* ACTION ITEM: Retype, word for word, every line of the records below starting at the one that contains "Starting nanobody (both" and ending at the one that contains "Structure prediction before"; include both of those lines and nothing more.
[Opening EXTRACTED RECORDS section]
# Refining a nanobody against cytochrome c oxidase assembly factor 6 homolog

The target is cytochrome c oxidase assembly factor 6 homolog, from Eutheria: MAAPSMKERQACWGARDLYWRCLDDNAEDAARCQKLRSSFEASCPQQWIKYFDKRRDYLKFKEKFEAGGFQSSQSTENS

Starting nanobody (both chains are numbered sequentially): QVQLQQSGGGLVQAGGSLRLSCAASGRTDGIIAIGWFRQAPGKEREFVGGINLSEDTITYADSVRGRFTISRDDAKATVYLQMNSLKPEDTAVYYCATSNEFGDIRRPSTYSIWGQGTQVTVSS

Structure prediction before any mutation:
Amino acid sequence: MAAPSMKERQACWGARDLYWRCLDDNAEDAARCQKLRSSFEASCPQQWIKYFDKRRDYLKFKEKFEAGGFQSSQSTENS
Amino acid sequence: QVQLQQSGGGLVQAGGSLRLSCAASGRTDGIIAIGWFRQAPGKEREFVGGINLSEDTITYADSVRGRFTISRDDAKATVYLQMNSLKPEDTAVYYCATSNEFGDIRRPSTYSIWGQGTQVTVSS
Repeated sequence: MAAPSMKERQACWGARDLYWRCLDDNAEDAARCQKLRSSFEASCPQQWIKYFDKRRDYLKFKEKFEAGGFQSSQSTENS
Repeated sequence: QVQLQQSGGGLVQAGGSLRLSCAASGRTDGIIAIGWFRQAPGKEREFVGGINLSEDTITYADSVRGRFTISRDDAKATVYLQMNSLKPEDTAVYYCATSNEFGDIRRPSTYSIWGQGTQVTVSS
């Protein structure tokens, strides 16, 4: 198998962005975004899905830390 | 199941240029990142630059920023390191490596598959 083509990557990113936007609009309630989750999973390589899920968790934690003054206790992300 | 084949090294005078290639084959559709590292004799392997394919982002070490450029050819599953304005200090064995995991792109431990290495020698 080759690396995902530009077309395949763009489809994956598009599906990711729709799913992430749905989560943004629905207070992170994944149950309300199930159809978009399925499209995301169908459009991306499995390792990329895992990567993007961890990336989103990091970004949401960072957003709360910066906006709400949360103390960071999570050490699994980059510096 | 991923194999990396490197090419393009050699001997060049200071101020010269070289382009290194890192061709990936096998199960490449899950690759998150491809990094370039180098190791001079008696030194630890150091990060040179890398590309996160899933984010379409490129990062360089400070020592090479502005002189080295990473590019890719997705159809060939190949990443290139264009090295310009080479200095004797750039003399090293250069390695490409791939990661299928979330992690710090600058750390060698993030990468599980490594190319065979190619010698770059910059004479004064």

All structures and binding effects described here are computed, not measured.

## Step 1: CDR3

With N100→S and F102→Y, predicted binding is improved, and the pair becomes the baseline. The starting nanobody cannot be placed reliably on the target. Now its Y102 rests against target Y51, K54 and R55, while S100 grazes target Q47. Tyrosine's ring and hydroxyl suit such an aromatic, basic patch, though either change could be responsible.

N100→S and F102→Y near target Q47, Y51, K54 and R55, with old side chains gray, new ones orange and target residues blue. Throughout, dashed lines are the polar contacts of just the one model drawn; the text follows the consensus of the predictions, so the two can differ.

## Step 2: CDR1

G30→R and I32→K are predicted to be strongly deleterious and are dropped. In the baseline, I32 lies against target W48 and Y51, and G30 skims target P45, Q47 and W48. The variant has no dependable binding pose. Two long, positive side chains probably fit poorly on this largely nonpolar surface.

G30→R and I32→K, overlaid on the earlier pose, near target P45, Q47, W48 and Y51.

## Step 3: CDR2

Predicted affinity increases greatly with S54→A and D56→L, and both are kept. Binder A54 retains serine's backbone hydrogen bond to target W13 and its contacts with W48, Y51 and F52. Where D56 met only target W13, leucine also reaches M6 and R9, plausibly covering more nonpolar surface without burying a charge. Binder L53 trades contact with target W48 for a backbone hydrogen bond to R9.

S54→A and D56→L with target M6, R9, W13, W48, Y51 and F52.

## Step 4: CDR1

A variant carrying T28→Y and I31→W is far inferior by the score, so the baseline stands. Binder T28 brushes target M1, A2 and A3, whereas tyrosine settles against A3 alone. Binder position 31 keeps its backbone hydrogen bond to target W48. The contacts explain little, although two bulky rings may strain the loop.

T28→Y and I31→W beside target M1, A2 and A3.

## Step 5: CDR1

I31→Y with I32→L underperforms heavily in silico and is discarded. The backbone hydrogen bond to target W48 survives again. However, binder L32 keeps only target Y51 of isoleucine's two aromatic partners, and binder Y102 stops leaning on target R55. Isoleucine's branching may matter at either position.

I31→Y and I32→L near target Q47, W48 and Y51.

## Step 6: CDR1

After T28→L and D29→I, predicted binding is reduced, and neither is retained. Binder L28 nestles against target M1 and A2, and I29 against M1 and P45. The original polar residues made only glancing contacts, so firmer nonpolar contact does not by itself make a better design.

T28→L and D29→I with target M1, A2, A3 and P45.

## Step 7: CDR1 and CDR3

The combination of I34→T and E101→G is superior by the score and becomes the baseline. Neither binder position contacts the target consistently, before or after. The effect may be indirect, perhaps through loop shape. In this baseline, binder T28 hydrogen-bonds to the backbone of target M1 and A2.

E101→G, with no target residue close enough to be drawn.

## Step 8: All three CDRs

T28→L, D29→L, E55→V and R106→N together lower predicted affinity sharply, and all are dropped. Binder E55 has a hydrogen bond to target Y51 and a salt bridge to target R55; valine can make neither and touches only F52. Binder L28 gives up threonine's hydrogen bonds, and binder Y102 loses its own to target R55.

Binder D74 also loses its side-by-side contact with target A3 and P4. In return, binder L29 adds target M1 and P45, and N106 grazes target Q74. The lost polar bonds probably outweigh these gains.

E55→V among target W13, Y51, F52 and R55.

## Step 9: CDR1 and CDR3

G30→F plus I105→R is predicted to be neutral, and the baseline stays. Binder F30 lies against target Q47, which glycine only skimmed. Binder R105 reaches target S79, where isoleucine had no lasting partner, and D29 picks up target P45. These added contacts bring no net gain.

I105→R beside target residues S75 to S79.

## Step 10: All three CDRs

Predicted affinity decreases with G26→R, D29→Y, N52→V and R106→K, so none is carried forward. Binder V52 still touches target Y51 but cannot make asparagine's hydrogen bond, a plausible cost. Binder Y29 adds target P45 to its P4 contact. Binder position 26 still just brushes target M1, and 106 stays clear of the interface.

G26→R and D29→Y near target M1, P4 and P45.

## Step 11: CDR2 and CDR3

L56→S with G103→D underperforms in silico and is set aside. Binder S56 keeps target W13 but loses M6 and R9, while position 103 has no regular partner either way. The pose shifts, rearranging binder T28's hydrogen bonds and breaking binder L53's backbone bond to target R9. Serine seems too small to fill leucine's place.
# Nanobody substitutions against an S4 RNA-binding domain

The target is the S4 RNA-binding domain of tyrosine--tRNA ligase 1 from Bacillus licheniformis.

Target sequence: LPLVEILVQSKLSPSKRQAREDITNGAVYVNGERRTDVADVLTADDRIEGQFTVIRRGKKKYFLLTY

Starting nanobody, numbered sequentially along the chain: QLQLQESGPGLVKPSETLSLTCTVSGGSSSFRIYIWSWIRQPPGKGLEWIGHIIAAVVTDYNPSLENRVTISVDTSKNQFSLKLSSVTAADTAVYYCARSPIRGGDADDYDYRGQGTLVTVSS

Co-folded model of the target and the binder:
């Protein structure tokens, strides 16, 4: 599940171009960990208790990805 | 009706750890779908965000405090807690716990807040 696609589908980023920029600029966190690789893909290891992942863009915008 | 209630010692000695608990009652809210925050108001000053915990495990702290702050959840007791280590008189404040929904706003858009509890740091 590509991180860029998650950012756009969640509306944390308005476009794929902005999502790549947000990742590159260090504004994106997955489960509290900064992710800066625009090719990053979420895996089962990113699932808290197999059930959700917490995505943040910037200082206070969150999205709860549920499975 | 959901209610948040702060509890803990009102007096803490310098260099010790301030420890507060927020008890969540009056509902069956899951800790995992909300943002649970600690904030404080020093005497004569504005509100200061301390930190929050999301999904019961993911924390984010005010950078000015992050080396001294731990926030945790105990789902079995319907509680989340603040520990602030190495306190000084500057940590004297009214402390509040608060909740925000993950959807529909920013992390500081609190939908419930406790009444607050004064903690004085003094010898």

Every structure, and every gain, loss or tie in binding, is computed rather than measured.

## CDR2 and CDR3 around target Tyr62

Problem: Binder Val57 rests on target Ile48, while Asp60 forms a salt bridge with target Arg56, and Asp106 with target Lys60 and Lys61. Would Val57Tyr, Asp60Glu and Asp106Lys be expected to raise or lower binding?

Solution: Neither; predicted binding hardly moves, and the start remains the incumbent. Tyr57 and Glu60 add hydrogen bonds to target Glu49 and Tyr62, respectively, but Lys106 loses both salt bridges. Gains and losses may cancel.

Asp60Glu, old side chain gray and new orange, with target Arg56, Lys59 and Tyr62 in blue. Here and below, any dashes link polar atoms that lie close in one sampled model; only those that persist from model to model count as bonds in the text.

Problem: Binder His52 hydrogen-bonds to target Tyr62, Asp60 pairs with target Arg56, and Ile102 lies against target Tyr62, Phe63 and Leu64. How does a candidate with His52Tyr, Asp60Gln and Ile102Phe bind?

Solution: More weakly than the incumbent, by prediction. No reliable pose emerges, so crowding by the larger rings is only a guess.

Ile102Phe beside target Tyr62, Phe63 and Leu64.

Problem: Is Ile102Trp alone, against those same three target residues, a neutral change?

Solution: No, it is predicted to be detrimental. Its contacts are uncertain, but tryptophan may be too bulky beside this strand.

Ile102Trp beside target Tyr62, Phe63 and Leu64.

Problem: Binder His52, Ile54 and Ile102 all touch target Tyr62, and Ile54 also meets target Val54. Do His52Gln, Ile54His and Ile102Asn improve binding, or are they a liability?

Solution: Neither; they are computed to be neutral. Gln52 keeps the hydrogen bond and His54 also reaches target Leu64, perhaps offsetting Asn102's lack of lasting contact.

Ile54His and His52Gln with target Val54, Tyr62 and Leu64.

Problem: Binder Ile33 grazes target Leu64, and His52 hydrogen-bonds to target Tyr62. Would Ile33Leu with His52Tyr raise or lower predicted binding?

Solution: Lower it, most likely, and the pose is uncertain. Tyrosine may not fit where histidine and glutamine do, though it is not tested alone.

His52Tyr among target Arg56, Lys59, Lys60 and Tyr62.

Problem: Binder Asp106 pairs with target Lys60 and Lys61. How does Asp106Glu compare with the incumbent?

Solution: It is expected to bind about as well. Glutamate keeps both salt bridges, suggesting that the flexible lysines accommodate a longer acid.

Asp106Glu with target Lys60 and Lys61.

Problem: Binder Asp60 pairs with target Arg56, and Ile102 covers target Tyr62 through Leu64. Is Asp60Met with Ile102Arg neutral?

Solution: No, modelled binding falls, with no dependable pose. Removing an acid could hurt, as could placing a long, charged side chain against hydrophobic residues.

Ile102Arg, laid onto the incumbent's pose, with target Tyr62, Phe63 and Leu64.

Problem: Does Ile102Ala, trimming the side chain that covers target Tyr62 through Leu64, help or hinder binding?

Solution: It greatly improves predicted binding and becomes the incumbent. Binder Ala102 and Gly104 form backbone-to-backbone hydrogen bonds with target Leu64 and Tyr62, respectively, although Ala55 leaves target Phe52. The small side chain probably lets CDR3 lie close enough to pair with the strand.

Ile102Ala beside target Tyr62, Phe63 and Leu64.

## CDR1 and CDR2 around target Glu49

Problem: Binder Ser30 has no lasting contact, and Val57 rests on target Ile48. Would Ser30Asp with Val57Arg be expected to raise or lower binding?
[Closing EXTRACTED RECORDS section]
* TASK ANSWER:
Starting nanobody (both chains are numbered sequentially): QVQLQQSGGGLVQAGGSLRLSCAASGRTDGIIAIGWFRQAPGKEREFVGGINLSEDTITYADSVRGRFTISRDDAKATVYLQMNSLKPEDTAVYYCATSNEFGDIRRPSTYSIWGQGTQVTVSS

Structure prediction before any mutation:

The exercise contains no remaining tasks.